Thursday, September 17, 2020 / 10:08 AM / By
FBNQuest Research / Header Image Credit: FBNQuest
The numbers for non-oil revenue collection for the first two months of the year proved a false dawn as the impact of the Covid-19 virus has since been brutal. All categories are running well behind their benchmark for the year, and in May all (other than FGN independent revenue) produced a smaller take than the year-earlier period. The GDP out-turn for Q2 2020 was not as bad as most peer economies: however, we suspect that the informal economy was responsible for the (relative) outperformance and that the more formal, taxpaying segments struggled as elsewhere.
The CBN's monthly report shows an aggressive benchmark for VAT of N188bn per month.

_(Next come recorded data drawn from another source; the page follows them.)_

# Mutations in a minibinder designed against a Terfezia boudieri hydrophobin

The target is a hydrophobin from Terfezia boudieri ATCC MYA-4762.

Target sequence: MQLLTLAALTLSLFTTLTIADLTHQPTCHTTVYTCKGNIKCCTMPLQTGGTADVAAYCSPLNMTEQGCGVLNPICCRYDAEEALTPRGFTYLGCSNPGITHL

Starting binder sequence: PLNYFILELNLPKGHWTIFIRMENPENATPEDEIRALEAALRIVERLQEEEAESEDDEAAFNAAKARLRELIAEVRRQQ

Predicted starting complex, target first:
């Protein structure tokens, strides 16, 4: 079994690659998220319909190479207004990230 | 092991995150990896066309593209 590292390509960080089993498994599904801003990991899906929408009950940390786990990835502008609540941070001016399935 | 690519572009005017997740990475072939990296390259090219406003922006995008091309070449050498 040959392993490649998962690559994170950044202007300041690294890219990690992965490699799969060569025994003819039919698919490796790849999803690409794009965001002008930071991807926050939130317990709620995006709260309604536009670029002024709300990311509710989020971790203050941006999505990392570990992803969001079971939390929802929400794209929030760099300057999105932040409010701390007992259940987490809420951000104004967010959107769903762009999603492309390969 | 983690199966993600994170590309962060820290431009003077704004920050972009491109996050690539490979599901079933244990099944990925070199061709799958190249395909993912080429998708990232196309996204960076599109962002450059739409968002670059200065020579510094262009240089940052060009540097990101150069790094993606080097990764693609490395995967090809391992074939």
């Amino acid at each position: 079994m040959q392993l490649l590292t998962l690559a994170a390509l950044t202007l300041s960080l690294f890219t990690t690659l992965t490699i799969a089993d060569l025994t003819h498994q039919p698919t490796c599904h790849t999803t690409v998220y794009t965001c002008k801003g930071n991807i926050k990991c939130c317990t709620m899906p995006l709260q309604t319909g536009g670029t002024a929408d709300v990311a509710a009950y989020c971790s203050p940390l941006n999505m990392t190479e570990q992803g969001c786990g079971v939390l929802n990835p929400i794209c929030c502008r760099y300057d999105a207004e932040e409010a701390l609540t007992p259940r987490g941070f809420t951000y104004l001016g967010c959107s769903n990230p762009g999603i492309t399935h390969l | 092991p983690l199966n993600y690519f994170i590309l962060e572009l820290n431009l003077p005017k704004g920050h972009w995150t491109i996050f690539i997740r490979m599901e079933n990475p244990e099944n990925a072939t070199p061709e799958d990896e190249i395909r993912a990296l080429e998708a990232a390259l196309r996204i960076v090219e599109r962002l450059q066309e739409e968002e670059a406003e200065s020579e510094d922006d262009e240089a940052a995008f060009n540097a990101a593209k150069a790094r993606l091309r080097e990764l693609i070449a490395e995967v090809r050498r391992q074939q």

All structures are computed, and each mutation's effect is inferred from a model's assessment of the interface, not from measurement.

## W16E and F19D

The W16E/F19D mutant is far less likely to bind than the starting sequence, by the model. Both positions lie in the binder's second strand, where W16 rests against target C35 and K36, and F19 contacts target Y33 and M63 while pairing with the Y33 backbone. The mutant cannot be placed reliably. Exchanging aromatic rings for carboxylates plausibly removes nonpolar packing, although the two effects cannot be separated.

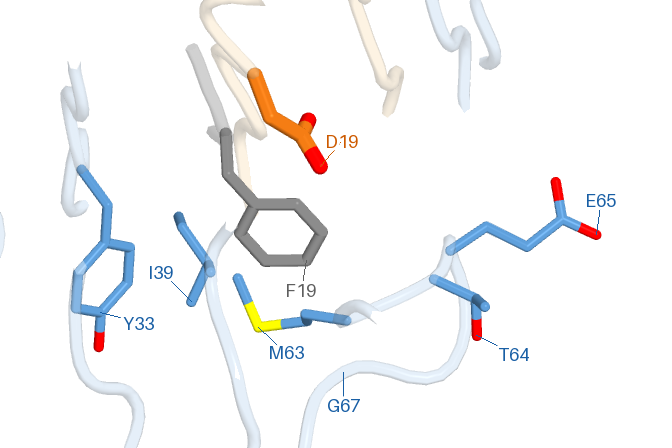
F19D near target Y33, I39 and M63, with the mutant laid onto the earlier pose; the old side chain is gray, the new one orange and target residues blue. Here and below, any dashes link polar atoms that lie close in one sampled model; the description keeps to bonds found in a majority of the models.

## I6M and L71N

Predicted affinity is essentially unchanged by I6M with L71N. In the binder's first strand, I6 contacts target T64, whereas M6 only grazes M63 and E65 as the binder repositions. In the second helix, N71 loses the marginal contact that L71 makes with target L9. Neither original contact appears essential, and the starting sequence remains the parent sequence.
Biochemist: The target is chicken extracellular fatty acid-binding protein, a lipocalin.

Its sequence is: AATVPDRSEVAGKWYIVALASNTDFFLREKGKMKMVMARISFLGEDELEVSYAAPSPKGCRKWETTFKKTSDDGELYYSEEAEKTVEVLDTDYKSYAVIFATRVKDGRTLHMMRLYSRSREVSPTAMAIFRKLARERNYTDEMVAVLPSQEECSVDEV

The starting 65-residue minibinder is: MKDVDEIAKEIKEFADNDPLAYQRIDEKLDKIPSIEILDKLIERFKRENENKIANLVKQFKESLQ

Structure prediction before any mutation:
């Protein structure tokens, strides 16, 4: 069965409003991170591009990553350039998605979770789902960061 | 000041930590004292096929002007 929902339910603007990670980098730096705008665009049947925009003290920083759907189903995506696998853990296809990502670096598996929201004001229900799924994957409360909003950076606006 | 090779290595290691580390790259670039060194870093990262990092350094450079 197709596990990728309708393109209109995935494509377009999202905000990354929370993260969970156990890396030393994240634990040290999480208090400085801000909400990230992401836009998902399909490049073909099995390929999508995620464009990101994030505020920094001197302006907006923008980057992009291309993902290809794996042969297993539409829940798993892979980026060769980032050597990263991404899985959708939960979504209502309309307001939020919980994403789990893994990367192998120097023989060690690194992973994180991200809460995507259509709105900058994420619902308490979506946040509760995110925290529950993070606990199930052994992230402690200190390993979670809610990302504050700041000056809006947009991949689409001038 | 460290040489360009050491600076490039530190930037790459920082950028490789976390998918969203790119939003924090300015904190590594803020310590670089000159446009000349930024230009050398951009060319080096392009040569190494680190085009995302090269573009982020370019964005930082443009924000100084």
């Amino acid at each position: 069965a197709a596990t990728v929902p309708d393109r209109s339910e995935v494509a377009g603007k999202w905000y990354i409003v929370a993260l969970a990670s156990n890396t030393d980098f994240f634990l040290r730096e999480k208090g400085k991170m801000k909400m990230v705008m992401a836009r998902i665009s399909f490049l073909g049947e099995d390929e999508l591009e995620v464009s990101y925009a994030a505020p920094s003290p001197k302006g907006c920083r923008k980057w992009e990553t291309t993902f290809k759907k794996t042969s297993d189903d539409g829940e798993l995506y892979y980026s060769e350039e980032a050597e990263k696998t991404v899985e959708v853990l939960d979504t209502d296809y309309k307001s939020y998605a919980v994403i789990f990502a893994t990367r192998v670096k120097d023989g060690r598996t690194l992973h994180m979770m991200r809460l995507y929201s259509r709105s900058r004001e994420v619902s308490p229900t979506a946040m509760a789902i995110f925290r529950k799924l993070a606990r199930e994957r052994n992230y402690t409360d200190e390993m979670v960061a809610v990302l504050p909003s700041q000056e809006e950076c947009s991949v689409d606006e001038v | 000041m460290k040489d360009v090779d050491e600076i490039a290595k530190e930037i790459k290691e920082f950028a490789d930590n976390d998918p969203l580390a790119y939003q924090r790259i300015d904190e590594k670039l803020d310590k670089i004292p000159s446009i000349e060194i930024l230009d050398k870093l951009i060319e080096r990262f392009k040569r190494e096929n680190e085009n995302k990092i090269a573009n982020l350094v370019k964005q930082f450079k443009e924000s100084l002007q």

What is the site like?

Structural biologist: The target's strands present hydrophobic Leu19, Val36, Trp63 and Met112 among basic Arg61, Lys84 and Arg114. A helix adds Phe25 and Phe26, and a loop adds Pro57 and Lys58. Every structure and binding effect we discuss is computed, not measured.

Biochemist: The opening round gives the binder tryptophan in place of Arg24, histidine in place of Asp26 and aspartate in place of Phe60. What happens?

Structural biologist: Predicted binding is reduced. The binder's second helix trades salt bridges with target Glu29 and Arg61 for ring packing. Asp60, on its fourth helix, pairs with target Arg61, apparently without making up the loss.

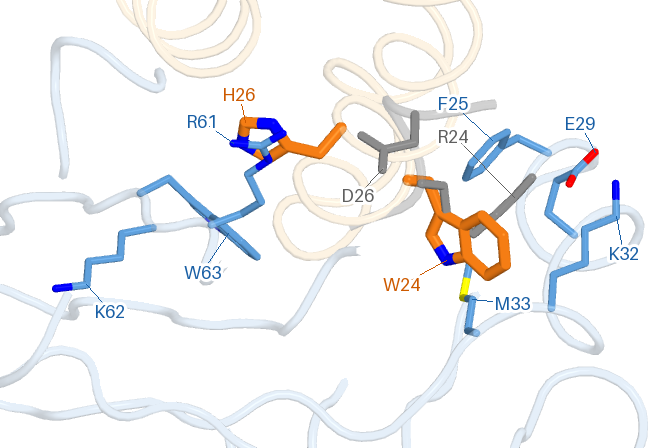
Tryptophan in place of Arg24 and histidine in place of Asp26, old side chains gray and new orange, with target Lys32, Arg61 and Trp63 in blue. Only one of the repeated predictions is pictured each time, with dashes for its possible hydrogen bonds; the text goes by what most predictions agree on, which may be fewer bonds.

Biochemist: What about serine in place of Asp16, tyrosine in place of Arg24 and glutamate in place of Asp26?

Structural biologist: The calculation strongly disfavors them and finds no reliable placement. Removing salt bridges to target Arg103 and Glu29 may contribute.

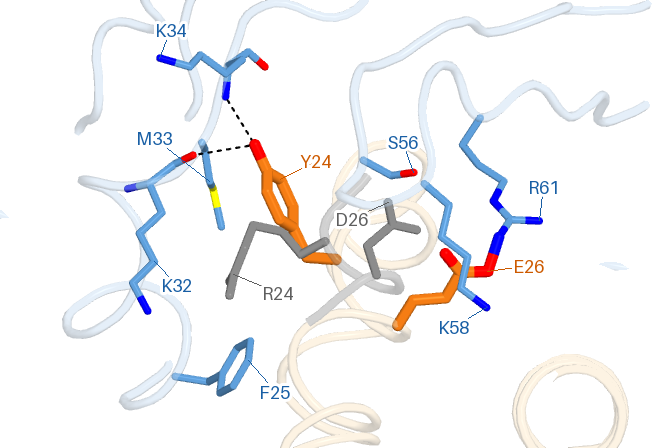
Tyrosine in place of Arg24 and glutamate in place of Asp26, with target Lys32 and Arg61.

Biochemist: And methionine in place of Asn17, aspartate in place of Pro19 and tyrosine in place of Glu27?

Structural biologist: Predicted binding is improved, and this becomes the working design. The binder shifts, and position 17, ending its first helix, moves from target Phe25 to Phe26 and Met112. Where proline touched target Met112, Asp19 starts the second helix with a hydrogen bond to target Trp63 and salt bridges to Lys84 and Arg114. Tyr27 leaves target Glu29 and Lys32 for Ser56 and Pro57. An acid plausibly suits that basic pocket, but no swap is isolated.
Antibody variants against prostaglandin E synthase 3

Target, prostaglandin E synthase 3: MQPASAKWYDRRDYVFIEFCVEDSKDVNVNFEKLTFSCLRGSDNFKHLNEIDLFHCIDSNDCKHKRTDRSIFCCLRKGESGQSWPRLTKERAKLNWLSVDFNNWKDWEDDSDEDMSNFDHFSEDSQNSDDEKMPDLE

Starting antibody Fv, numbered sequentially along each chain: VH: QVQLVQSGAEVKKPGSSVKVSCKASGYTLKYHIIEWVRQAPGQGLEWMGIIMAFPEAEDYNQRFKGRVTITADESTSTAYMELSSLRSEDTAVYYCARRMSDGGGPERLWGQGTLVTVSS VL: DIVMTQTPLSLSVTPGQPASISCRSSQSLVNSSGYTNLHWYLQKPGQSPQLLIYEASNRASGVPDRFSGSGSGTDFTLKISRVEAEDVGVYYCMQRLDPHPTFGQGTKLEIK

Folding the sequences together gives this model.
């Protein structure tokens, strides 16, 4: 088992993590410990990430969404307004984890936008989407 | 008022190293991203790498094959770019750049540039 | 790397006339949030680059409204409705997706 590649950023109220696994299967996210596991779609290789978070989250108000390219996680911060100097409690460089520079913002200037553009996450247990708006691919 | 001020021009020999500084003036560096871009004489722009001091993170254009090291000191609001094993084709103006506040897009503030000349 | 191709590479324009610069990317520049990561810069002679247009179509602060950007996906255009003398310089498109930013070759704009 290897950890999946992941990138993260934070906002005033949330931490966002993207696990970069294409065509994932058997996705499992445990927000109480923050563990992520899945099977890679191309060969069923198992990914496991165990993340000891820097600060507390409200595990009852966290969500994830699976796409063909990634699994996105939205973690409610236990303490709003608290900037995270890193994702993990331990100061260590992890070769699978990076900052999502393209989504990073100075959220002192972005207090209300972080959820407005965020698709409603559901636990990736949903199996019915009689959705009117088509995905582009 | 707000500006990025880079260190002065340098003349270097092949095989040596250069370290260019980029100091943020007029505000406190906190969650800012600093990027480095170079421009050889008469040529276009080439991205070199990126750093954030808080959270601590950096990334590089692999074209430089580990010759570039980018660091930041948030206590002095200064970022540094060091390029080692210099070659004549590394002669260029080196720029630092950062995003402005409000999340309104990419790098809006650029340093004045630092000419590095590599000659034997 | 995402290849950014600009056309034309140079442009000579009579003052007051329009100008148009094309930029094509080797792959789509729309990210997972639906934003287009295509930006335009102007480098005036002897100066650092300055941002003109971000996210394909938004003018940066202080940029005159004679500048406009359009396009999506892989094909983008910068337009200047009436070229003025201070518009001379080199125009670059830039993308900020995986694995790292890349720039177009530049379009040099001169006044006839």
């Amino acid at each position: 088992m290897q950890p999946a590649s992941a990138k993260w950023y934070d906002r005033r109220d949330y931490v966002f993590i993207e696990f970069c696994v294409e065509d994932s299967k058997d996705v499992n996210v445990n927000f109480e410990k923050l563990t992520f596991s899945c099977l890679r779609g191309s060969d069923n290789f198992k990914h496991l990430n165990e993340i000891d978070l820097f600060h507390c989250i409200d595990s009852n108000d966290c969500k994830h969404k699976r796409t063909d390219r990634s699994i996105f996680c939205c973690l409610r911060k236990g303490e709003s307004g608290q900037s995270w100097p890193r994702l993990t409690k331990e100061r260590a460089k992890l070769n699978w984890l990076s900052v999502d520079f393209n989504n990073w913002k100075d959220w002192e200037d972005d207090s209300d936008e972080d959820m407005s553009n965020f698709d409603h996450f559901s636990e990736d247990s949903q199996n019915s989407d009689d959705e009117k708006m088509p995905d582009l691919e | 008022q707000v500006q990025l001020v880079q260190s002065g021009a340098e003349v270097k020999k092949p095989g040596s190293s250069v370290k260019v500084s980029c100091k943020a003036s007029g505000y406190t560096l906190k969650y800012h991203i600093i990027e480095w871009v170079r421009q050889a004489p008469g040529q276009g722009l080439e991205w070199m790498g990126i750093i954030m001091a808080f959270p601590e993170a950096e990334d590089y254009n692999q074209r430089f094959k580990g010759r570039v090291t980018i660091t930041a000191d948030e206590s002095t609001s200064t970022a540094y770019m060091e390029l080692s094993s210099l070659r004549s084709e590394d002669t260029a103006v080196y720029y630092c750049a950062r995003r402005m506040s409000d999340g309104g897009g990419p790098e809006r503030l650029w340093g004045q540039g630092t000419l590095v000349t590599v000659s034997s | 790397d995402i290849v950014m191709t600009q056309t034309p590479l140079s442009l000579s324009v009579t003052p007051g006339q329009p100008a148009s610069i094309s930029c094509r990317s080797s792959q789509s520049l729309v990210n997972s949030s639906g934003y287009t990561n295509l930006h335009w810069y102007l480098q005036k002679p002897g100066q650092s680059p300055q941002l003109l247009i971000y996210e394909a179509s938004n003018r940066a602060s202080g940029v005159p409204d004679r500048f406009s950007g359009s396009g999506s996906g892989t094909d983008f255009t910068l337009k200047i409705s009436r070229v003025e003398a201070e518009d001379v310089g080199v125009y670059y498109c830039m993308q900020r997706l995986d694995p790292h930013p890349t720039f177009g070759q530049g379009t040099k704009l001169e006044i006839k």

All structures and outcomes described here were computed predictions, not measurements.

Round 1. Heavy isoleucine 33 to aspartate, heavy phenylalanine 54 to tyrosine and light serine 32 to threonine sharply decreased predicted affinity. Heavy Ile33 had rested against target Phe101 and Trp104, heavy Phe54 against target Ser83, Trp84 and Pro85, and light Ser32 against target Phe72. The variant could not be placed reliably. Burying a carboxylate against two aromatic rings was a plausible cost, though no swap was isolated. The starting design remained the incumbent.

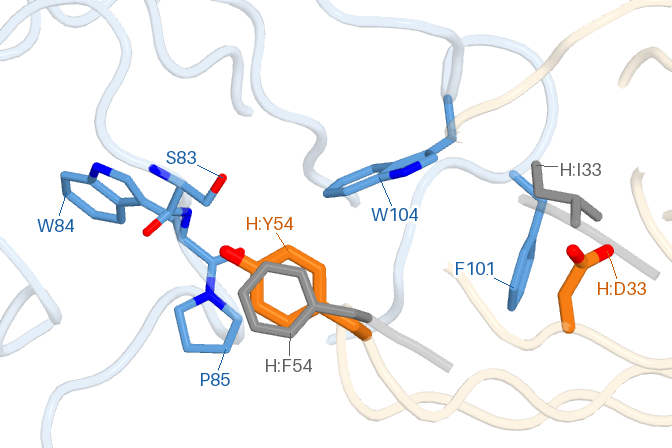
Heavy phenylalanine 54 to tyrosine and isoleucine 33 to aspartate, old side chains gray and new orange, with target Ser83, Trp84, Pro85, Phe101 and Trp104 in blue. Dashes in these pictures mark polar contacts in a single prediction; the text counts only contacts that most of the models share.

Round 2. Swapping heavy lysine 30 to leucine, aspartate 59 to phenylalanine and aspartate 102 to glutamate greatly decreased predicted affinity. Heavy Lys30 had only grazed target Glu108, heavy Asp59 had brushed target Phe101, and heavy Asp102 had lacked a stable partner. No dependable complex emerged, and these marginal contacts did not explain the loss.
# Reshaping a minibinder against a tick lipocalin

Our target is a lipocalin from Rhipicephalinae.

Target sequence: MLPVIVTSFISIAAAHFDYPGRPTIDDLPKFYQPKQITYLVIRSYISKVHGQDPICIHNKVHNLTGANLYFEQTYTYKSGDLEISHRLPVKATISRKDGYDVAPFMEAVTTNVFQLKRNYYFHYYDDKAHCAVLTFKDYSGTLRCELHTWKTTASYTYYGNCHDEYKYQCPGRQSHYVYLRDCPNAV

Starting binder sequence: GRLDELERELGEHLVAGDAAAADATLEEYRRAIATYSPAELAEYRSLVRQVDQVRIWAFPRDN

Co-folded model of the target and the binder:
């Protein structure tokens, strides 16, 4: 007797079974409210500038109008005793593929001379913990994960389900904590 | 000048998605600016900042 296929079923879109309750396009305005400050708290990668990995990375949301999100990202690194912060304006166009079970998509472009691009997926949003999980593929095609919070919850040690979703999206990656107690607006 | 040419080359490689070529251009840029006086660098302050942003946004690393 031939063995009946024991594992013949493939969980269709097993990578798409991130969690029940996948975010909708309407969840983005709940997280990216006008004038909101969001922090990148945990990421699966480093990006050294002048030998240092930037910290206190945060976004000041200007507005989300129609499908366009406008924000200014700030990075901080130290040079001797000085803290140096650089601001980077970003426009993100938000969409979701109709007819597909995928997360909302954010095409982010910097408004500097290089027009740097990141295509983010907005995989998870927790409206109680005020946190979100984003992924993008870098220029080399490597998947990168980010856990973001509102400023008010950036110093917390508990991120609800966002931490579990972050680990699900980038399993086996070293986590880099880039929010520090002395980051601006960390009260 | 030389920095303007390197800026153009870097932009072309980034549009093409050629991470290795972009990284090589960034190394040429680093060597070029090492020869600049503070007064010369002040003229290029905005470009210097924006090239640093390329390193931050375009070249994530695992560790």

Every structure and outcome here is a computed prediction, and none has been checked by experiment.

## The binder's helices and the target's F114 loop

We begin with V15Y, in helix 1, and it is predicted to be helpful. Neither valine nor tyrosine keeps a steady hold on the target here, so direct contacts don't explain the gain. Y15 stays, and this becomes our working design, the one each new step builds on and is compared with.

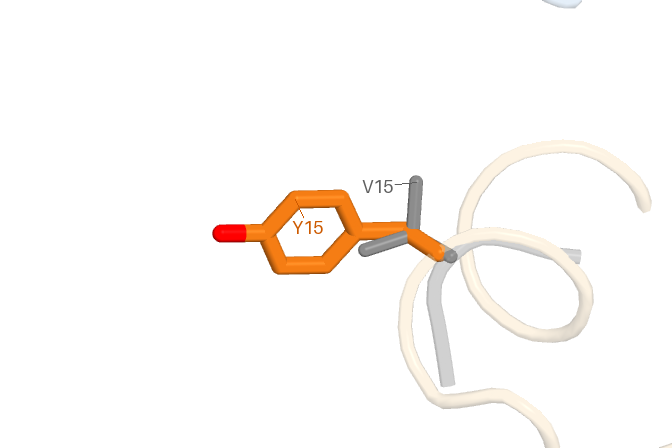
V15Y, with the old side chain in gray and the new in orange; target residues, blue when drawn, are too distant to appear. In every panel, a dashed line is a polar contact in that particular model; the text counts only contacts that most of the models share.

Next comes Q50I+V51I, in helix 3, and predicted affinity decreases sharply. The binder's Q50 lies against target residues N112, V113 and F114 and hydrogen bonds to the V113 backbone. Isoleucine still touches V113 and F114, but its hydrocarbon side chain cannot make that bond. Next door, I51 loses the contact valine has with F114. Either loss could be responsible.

This would be 50% higher than the best out-turn to date.
The boost to the exemptions from the tax at the new standard rate and the rise in the minimum threshold, not forgetting the economic slump, all make the benchmark hard to fathom.
The take from companies' income tax (CIT) peaks in June through to September, and we should look out for a positive surprise. At this stage, we are not hopeful.
These revenue trends tell us that the authorities will have to trim expenditure, which, given the need to pay current salaries and pensions, means cuts to the capital items that are the FGN's contribution to transforming the economy. This, in turn, adds to the pressure on the FGN to secure the multilateral loans from the World Bank and others that cover the deficit in the 2020 budget.
Federally collected non-oil revenue (gross; N bn)
Sources: CBN; FBNQuest Capital Research
Other revenue shown in the table includes education tax receipts, contributions to the information technology development fund, and levies on cement, steel and sugar. In aggregate, they generated a little more than FGN independent revenue in the 13 months under review.